3)Zhou Y, et al. Protease inhibitors targeting coronavirus and filovirus entry. Antiviral Res. 2015 Apr;116:76-84.
【患者様にお願いしたい感染症対策】
<衛生面>
- 常時正しくマスクを着用する(鼻と口の両方を確実に覆う、ゴムひもを耳にかける、フィットするように調節する)。
- マスクをはずして飲食する場合、他の方と一定の距離を保ち、極力マスク無しでの会話は控える。
- 手指衛生の徹底(アルコールによる手指消毒や手洗い):来院時玄関脇左手の手洗い場に設置のオゾン手洗い装置(ハンドレックスⓇ)での手洗いを推奨します。本院スタッフ同様に薬局等で購入可能な携帯型アルコール消毒ジェルを透析中含め適宜使用をお勧めします。

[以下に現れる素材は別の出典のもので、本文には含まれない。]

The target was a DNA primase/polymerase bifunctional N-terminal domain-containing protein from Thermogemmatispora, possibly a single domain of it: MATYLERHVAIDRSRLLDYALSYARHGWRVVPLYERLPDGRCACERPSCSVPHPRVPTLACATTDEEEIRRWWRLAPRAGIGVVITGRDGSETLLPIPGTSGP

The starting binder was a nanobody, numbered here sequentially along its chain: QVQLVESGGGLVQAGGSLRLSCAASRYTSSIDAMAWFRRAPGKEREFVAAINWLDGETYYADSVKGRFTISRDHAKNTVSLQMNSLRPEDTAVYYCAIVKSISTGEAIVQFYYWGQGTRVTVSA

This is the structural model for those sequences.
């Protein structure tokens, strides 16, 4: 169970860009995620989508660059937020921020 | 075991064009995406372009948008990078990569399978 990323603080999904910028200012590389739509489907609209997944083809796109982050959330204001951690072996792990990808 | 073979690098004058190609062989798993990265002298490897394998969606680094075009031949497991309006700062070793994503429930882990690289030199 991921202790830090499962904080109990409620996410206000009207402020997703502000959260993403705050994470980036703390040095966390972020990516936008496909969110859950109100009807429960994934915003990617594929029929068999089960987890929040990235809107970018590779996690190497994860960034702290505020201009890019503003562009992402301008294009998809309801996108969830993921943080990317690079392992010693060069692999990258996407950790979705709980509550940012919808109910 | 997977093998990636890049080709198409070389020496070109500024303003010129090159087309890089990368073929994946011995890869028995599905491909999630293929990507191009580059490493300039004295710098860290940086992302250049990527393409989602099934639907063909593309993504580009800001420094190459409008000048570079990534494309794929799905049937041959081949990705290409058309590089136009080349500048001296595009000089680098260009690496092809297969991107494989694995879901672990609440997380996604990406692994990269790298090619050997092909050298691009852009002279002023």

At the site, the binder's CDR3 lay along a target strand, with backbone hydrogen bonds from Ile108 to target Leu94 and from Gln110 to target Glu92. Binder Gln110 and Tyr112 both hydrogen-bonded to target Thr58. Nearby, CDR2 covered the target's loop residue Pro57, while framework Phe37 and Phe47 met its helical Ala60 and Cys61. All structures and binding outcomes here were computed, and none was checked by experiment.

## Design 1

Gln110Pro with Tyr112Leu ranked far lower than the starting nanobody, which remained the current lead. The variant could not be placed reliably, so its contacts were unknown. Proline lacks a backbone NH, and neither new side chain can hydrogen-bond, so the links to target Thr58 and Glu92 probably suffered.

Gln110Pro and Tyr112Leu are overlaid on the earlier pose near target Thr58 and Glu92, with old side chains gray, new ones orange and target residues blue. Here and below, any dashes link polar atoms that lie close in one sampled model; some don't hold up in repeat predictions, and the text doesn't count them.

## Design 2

- 共有のものや、何かを触った手で顔、目、鼻、口を触らない。
- 穿刺時痛みで声が出てしまう患者様におかれましては、発声に伴う飛沫や密接予防の為、穿刺時に鼻と口の双方を覆う正しいマスク着用に加え穿刺者と反対の方向に頭を向けて頂けますよう、細かな事で恐縮ですがご協力をお願いいたします。

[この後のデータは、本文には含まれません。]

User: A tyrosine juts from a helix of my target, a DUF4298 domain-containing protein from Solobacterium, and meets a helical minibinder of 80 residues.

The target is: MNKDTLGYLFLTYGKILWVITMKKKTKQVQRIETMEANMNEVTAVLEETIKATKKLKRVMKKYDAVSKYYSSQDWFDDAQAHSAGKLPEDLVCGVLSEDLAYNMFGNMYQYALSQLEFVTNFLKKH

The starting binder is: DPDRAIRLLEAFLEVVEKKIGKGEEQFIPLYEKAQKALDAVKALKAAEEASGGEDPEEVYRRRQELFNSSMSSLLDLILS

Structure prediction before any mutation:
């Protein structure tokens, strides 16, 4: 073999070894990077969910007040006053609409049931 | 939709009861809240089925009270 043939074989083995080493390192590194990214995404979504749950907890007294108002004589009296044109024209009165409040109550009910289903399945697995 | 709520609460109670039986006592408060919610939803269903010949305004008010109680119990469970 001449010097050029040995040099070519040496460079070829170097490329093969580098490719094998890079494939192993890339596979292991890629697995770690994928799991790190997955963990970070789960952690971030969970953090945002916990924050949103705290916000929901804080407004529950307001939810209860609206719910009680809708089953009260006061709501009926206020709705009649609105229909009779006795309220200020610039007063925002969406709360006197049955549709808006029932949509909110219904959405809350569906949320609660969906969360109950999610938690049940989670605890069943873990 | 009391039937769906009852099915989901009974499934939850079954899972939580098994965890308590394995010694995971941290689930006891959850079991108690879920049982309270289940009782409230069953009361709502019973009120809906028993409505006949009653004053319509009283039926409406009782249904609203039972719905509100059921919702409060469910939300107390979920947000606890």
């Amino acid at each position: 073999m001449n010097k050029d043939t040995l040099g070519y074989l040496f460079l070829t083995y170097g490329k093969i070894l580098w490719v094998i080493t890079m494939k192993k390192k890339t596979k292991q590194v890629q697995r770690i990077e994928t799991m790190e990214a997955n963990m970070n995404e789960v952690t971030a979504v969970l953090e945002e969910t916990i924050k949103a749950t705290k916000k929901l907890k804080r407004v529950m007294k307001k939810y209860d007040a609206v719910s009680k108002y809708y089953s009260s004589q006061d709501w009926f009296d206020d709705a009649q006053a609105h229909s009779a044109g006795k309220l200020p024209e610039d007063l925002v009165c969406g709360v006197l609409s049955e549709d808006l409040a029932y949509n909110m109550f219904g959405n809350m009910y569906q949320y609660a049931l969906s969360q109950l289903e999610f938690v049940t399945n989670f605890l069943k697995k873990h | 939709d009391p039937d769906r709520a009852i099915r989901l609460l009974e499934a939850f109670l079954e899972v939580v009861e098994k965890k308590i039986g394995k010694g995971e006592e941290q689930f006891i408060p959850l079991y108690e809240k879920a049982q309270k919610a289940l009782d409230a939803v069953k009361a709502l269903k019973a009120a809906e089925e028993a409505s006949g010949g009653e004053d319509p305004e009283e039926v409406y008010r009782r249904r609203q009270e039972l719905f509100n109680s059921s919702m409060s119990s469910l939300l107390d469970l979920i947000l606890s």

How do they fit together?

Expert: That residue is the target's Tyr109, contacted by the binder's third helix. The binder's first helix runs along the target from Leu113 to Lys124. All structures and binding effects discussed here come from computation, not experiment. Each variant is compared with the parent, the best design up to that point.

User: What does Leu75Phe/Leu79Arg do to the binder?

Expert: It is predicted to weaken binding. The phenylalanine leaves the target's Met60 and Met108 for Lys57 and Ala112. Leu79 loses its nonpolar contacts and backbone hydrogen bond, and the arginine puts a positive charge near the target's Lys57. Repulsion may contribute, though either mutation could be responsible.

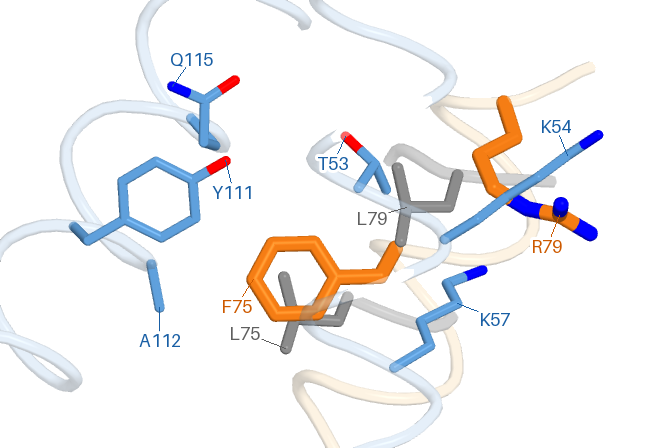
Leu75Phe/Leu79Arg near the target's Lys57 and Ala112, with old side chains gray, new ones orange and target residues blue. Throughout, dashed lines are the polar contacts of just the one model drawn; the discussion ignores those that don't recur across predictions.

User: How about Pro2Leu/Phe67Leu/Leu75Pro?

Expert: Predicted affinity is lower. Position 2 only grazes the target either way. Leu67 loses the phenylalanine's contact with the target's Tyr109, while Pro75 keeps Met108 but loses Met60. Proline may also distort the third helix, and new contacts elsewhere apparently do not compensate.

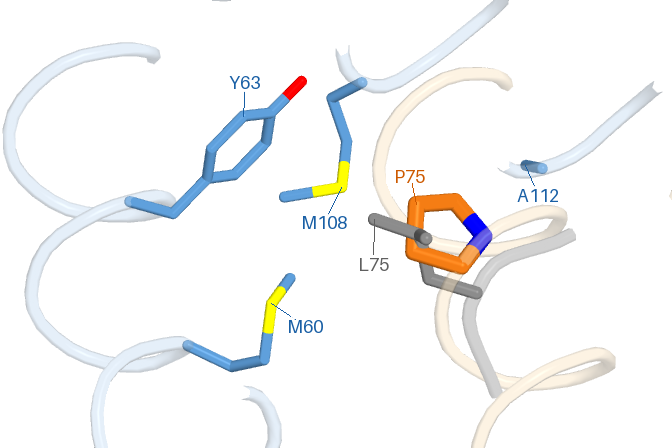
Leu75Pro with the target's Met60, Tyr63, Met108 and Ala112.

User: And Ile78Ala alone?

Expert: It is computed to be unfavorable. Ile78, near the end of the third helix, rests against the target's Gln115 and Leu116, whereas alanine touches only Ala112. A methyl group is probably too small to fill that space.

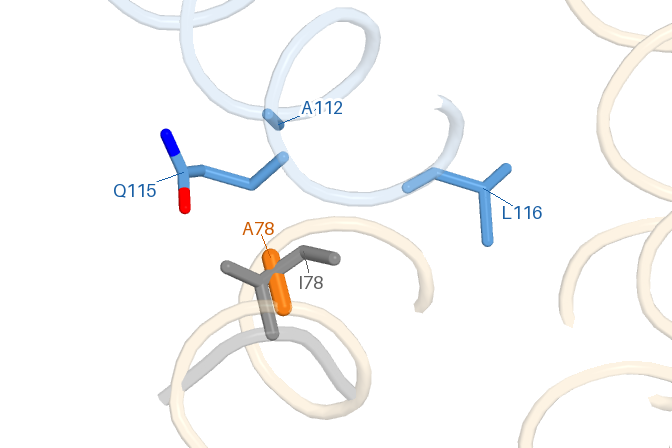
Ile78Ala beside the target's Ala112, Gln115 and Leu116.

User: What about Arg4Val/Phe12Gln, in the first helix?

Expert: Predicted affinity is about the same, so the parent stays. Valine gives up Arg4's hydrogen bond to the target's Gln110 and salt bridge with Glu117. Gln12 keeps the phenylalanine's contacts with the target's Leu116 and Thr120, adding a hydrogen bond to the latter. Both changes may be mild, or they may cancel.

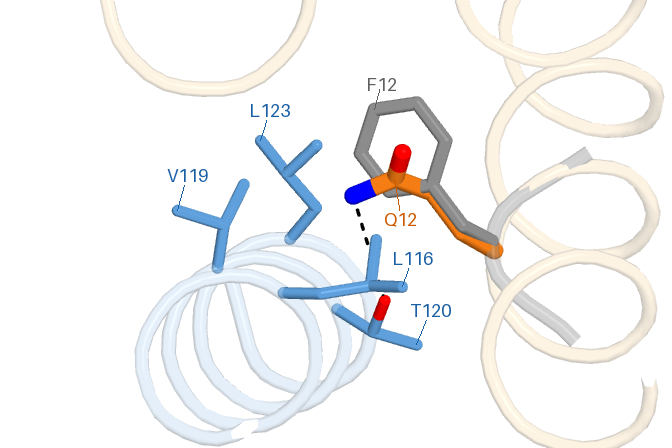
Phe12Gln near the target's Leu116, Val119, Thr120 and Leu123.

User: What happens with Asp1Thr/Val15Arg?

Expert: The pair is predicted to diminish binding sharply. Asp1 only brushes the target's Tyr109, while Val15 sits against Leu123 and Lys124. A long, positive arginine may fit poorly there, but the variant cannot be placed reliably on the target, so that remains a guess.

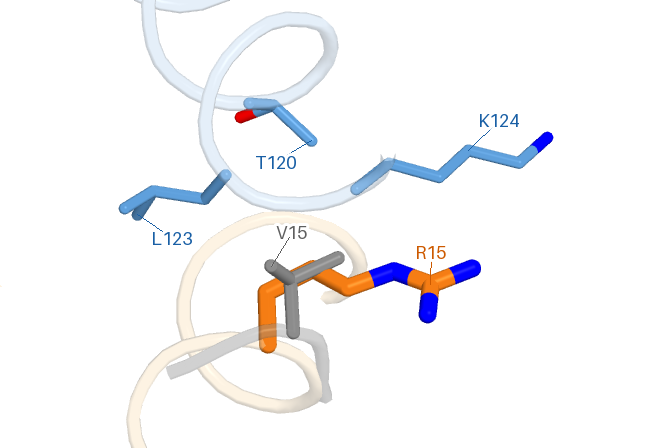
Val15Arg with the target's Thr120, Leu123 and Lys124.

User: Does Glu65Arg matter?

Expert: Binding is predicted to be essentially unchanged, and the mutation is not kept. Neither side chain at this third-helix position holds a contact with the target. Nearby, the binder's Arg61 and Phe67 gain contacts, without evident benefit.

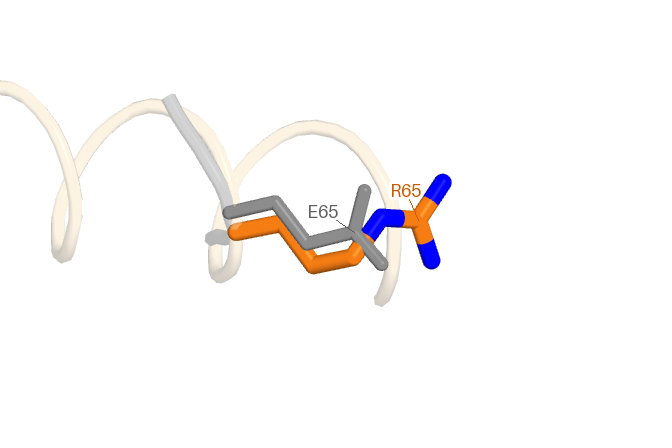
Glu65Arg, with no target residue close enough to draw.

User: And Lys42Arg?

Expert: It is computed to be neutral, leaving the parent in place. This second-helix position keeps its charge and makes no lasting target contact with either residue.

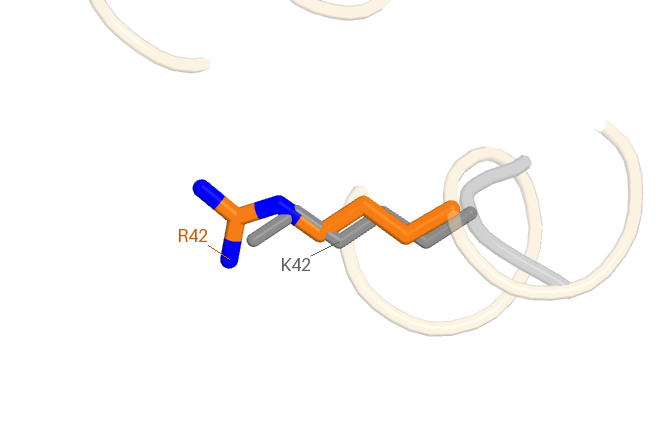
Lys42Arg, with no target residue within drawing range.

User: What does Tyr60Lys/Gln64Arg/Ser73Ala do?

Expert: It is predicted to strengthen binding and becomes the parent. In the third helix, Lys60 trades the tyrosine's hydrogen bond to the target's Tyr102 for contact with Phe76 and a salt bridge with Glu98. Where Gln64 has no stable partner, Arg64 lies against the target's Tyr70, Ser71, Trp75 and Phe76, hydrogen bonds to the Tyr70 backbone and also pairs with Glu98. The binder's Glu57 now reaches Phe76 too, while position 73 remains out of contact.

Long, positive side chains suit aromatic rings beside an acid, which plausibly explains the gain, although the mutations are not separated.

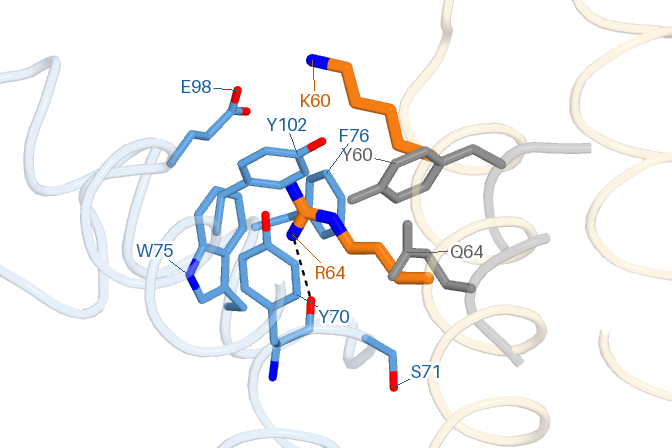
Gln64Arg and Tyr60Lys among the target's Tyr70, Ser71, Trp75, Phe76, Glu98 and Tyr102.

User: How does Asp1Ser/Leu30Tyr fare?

- 非接触型決済:お金も汚れていて感染の媒介となる可能性が指摘されています。Alipay(アリペイ)とPayPay(ペイペイ)によるお支払いが可能ですので、ご利用下さい。
- 来院回数が減少する、在宅透析(腹膜透析:PD、在宅血液透析:HHD)を推奨します。
<体調管理>
- 毎日体温を測定し健康観察を十分に行って下さい。
- 空気が乾燥すると、のどの粘膜の防御機能が低下し、感染しやすくなるので、適宜換気を行いながら適正な温湿度環境(室温25℃以上、湿度50%以上が理想)を院内含む屋内にて推奨します。
- 休養と食事は免疫力を保つ基本です。普段から偏りのない塩分以外の十分な食事を心がけ、睡眠不足にならないよう心がけて下さい。栄養状態の良い方や透析量の多い方が長生きされており、武漢大学人民病院の血液透析センターからの報告4)もあり「しっかり食べてしっかり透析」を推奨しています。免疫力維持の為、3不足(睡眠不足、栄養不足と透析不足)を避けましょう。
- 感染拡大期は不要不急の外出を減らすべきですが、体力維持の為、筋肉量の多い透析患者様が特に長生きされており、お1人もしくは少人数での散歩や、腹筋やスクワット等の筋トレ等の運動を推奨します。
- WHOはCOVID-19 Q&Aで「してはいけないこと」の第一に「喫煙」を挙げています。喫煙者・経験者の重症化率は非喫煙者より25倍有意に高いと報告5)されていますので、禁煙をお勧めします。
5)Roengrudee Patanavanich, Stanton A. Glantz. Smoking is Associated with COVID-19 Progression: A Meta-Analysis. medRxiv. Apr 16, 2020
<ソーシャルディスタンスの確保>
- 他の方と思いやり2メートルの距離をとりましょう。
- 感染拡大期の不要不急の外出や旅行は控える。特にご高齢の方や基礎疾患のある方、疲労気味、睡眠不足の方は、人込みや繁華街への外出は控えましょう。院内でも院外でも「3つの密(密閉、密集、密接)」が同時に重なる場を徹底して避けて下さい。
- COVID-19は発症二日前の自覚症状が無い段階から感染力を有し無症状の方もいる事から、新型コロナウイルス接触確認アプリ(COCOA)を使用して下さい。